The outlet of the pump housing 510 preferably comprises a fluid flow controller 520, such as a solenoid valve or a mechanical valve, that allows pressurized fluid to flow from the pump chamber 516 to a fluid distributor 522 upon actuation of the fluid flow controller 520, which can be effected using an electrical or mechanical coupling between the fluid flow controller 520 and a user-accessible actuator 524. The user-accessible actuator 524 is preferably provided on the tool body 16′″ near the hose connector 30′″, which provides a convenient place for the user to grip the accessory tool 10′″ while being able to selectively press the actuator 524 using the thumb or finger of the gripping hand. The fluid distributor 522 comprises a fluid conduit 526 extending along the suction nozzle 38′″ that defining a fluid flow path 528 between the fluid flow controller 520 and a spray nozzle 530 positioned to spray fluid onto the surface to be cleaned, forwardly of the suction nozzle 38′″.

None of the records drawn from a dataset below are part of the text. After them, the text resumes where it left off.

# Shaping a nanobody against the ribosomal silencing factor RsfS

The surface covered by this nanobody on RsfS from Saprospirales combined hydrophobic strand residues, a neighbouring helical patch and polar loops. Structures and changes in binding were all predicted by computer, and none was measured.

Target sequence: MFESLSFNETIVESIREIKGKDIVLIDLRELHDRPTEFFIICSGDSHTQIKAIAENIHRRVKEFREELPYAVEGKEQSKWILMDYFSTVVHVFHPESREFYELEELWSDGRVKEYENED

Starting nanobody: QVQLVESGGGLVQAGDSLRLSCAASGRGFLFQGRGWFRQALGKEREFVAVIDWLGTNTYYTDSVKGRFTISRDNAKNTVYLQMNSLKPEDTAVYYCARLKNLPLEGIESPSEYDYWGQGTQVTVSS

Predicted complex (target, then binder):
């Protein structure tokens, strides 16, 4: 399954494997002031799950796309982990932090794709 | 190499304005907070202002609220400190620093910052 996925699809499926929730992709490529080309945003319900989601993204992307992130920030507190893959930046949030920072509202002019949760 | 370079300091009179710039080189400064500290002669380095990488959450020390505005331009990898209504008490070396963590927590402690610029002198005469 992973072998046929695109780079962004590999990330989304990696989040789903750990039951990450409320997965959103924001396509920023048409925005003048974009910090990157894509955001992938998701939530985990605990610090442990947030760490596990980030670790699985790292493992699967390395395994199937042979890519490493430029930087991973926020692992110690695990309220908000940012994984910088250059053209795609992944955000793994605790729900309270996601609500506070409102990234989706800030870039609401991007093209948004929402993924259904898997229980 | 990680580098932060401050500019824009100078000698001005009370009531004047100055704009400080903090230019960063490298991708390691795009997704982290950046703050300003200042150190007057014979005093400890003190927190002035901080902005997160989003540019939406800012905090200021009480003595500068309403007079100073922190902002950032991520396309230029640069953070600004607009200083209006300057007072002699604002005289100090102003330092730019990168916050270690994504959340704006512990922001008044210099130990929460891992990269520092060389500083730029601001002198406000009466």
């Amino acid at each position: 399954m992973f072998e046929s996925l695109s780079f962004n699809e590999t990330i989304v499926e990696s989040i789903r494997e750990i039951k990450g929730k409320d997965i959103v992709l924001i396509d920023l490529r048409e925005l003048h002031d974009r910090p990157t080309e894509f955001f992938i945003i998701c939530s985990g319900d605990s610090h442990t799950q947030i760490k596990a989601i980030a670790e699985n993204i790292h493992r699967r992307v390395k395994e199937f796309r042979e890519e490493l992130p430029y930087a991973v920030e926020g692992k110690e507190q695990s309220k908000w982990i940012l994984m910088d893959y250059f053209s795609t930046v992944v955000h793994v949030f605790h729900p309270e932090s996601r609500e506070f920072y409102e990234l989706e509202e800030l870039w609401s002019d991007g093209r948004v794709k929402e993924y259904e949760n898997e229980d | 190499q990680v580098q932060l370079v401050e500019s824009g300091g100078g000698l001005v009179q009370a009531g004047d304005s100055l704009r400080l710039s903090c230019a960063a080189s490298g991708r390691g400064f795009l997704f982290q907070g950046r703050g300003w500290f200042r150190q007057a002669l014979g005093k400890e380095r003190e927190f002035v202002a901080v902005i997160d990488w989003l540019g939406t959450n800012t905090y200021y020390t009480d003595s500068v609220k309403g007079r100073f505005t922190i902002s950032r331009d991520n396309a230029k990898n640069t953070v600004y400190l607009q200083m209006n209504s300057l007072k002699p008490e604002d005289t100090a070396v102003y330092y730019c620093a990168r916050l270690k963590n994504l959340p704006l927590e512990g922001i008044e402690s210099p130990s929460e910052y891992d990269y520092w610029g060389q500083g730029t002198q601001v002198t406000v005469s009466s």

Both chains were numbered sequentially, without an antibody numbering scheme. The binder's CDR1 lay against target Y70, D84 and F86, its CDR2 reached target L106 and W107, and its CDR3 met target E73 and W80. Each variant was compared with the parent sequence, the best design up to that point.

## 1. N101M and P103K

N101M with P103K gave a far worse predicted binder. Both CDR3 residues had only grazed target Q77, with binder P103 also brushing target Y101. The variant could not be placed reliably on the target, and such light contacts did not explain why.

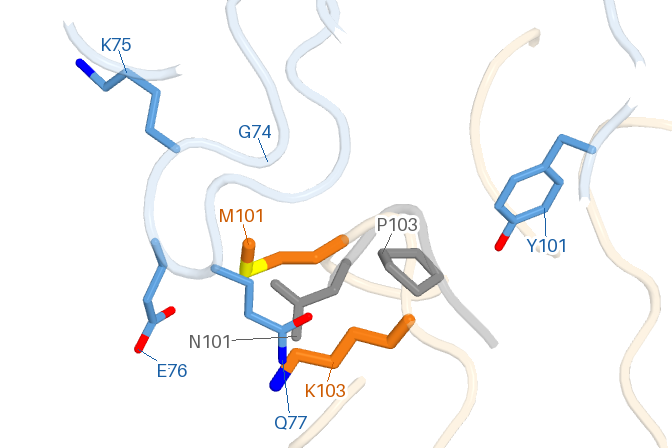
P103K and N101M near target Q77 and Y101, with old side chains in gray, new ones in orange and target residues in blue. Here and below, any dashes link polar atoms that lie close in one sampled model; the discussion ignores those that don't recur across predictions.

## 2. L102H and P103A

In operation, when the turbine 86′″ is exposed to a moving air stream, such as that created by the vacuum cleaner 14, the axle 514 rotates with the turbine. The rotation of the axle 514 cases the pump fan 512. The suction fan 86′″ also rotates, as previously described. As the pump fan 512 rotates, the cleaning fluid in the pump chamber 516 is pressurized. Pressing the actuator 524 opens the fluid flow controller 520, allowing pressurized cleaning fluid to flow from the pump chamber 516, through the fluid flow path 528, and onto the surface to be cleaned, via the spray nozzle 530.
The accessory tool according to any of the above embodiments can expand the cleaning capability of a conventional dry floor surface cleaning appliance by allowing the dry vacuum cleaner to be used to distribute cleaning fluid as well as recover fluid. The accessory tool can also be used with a wet extraction cleaning appliance for both distributing and recovering fluid. The accessory tool is designed such that the water recovery path is separated and isolated from the conventional working air path of the vacuum cleaning appliance to prevent water laden working air from entering the vacuum cleaning appliance. Other embodiments of the accessory tool not specifically shown herein are possible. For example, the accessory tool can include an agitating surface, such as a scrubbing pad or a brush. The agitating surface can further be configured for movement, and can be coupled with the turbine to provide motive power thereto.
While the invention has been specifically described in connection with certain specific embodiments thereof, it is to be understood that this is by way of illustration and not of limitation. Reasonable variation and modification are possible within the scope of the foregoing disclosure with out departing from the spirit of the invention which is described in the appended claims. For example, while the figures describe a device with the main operating components arranged along a generally vertical axis relative to the tool body, it is understood that the components can be arranged along a generally horizontal axis or at any angle therebetween.